JAYAPURA – Kepala Balai Pelaksanaan Jalan Nasional Jayapura, Edu Sasarari, mengatakan, bahwa proyek penurunan dan pelebaran ruas jalan Nafri, Kota Jayapura, akan rampung 100 persen pada pertengahan Desember 2020 mendatang.

 Kabalai Edu menjelaskan, penurunan grade jalan yang mereka lakukan sepanjang 2 km itu bervaiasi. Tapi menurut Kabalai Edu, penurunan grade jalan yang paling dalam adalah 8 meter.

Tak hanya penurunan grade badan jalan, Kabalai Edu menuturkan, BPJN Jayapura pun melakukan pelebaran jalan dengan luas 6 meter.

 Kata Kabalai Edu, saat ini pihaknya sedang fokus pengaspalan badan jalan. Sehingga petengahan Desember pun dapat dilalui oleh segala jenis kendaraan. Dia menambahkan progres pekerjaan sudah sampai pada pengaspalan, dan menurut rencana pertengahan Desember sudah selesai  dan bisa dilewati kendaraan.

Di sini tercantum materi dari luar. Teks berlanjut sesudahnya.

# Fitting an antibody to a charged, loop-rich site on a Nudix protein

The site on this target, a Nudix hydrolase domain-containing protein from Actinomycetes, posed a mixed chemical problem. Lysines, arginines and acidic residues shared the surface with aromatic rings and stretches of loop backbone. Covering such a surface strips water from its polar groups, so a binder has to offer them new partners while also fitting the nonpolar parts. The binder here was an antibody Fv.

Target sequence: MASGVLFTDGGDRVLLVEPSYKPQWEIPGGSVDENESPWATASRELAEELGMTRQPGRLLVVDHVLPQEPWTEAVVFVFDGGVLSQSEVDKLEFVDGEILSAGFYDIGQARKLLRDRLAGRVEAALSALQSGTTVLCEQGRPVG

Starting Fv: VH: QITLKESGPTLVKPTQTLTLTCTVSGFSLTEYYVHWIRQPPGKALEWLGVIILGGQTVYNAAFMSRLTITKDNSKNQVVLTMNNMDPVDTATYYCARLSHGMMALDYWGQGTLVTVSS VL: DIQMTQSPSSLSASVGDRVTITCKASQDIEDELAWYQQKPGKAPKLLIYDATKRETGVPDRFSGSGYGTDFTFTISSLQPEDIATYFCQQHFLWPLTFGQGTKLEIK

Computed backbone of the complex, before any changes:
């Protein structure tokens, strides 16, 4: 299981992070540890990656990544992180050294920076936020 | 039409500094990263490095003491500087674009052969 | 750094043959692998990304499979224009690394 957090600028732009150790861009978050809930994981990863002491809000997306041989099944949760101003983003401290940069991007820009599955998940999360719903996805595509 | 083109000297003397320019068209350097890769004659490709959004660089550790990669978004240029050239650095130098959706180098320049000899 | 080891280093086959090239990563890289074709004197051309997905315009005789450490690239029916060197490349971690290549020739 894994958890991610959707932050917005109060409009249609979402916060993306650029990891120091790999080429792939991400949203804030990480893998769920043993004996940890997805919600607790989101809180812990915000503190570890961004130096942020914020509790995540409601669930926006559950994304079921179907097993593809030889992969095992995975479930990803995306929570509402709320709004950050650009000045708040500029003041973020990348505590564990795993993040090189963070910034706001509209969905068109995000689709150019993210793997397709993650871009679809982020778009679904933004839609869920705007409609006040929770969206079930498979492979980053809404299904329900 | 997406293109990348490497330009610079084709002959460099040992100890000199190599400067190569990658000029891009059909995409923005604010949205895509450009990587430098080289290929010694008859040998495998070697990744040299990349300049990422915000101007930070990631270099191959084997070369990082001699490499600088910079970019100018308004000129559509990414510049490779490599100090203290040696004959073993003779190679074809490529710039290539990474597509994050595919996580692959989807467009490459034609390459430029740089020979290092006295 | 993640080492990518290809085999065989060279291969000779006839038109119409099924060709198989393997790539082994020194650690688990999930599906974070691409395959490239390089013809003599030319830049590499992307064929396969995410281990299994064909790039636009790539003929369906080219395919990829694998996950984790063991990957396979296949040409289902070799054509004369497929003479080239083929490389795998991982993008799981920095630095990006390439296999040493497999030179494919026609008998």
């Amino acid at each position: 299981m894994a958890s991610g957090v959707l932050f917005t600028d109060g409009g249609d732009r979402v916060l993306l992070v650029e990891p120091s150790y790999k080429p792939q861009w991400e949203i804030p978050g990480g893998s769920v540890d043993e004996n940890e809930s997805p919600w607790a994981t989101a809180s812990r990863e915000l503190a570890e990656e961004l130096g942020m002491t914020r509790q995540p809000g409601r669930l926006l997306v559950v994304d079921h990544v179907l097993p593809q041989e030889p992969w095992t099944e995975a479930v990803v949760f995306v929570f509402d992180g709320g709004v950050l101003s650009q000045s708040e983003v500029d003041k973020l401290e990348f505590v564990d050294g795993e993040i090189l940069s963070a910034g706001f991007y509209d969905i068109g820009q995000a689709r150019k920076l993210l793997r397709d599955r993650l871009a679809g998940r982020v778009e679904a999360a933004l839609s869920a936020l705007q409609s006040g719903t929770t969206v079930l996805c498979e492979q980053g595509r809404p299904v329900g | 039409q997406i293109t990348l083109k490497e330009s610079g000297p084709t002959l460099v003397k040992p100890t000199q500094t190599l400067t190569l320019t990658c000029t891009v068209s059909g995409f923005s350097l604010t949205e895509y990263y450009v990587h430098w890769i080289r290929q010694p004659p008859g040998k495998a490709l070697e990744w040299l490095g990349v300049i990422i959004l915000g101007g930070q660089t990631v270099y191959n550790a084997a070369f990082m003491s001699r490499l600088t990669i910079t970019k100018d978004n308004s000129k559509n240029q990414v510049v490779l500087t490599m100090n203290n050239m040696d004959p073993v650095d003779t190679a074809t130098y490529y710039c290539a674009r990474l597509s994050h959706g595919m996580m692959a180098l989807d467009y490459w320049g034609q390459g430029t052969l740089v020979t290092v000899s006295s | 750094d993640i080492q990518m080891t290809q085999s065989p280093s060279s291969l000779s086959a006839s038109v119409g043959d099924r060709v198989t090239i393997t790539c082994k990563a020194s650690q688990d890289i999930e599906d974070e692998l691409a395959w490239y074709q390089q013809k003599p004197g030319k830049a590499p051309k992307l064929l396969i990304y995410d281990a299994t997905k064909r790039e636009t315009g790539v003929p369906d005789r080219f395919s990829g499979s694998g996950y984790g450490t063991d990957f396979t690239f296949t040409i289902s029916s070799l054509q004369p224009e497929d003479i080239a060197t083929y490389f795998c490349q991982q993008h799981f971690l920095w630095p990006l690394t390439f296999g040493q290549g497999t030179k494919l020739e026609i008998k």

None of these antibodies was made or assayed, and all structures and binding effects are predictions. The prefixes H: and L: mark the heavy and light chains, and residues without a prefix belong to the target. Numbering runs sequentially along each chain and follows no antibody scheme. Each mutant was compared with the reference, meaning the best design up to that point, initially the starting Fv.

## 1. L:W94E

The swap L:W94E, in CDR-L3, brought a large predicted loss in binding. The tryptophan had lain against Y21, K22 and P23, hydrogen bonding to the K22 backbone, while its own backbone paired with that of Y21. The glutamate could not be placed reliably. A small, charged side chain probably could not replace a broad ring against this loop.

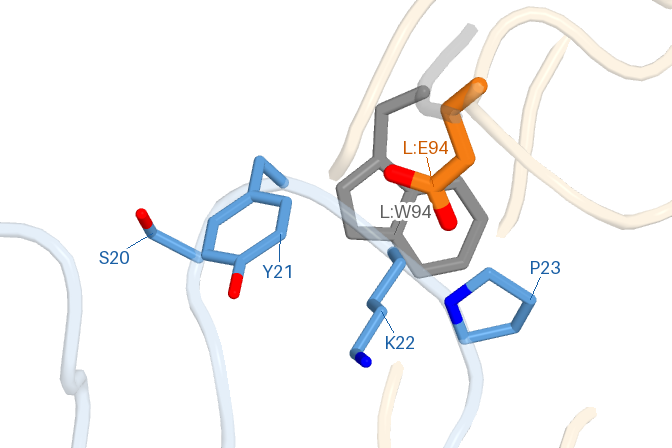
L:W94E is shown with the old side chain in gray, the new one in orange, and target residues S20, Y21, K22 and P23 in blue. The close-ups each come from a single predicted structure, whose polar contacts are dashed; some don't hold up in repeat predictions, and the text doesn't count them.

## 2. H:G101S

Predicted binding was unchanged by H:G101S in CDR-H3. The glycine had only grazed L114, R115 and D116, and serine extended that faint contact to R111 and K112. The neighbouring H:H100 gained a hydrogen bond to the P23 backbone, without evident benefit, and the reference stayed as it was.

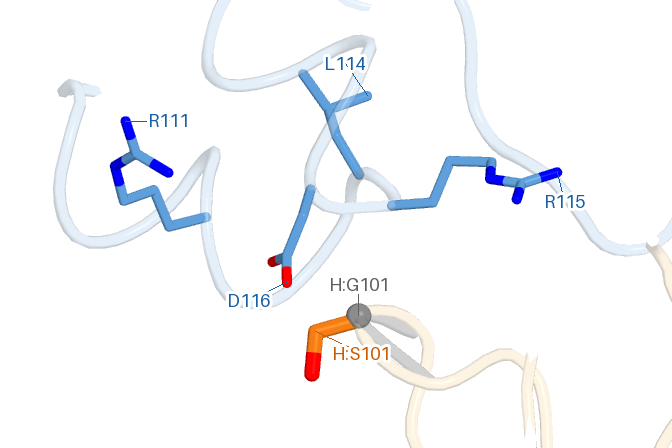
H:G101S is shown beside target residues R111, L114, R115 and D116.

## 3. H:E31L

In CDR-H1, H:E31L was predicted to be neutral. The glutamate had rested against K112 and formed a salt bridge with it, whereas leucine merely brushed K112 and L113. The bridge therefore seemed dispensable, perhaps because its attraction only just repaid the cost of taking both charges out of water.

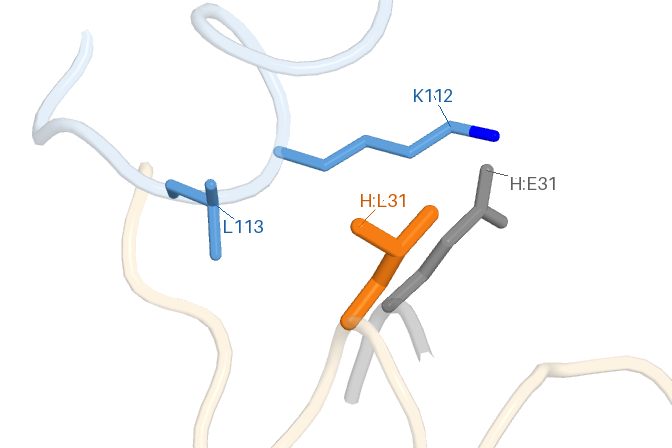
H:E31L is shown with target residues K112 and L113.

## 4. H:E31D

 “Saat ini fokus pengaspalan, pembuatan saluran air, dan bahu jalan kita cor. Memang ada sedikit masalah non teknis, tapi kita optimis selesai Desember sesuai kontrak. Dan sudah bisa dilalui kendaraan,” ungkap Edu sapaan akrabnya kepada Cenderawasih Pos saat dihubungi via telepon selulernya, Selasa (24/11) kemarin.

 Selama ini, tanjakan tersebut memang menjadi keluhan setiap pengendara yang melintas, khususnya kendaraan yang membawa muatan berat. Kabalai Edu pun berharap, setelah perbaikan dengan penurunan grade jalan serta pelebaran jalan dapat mengatasi masalah tersebut.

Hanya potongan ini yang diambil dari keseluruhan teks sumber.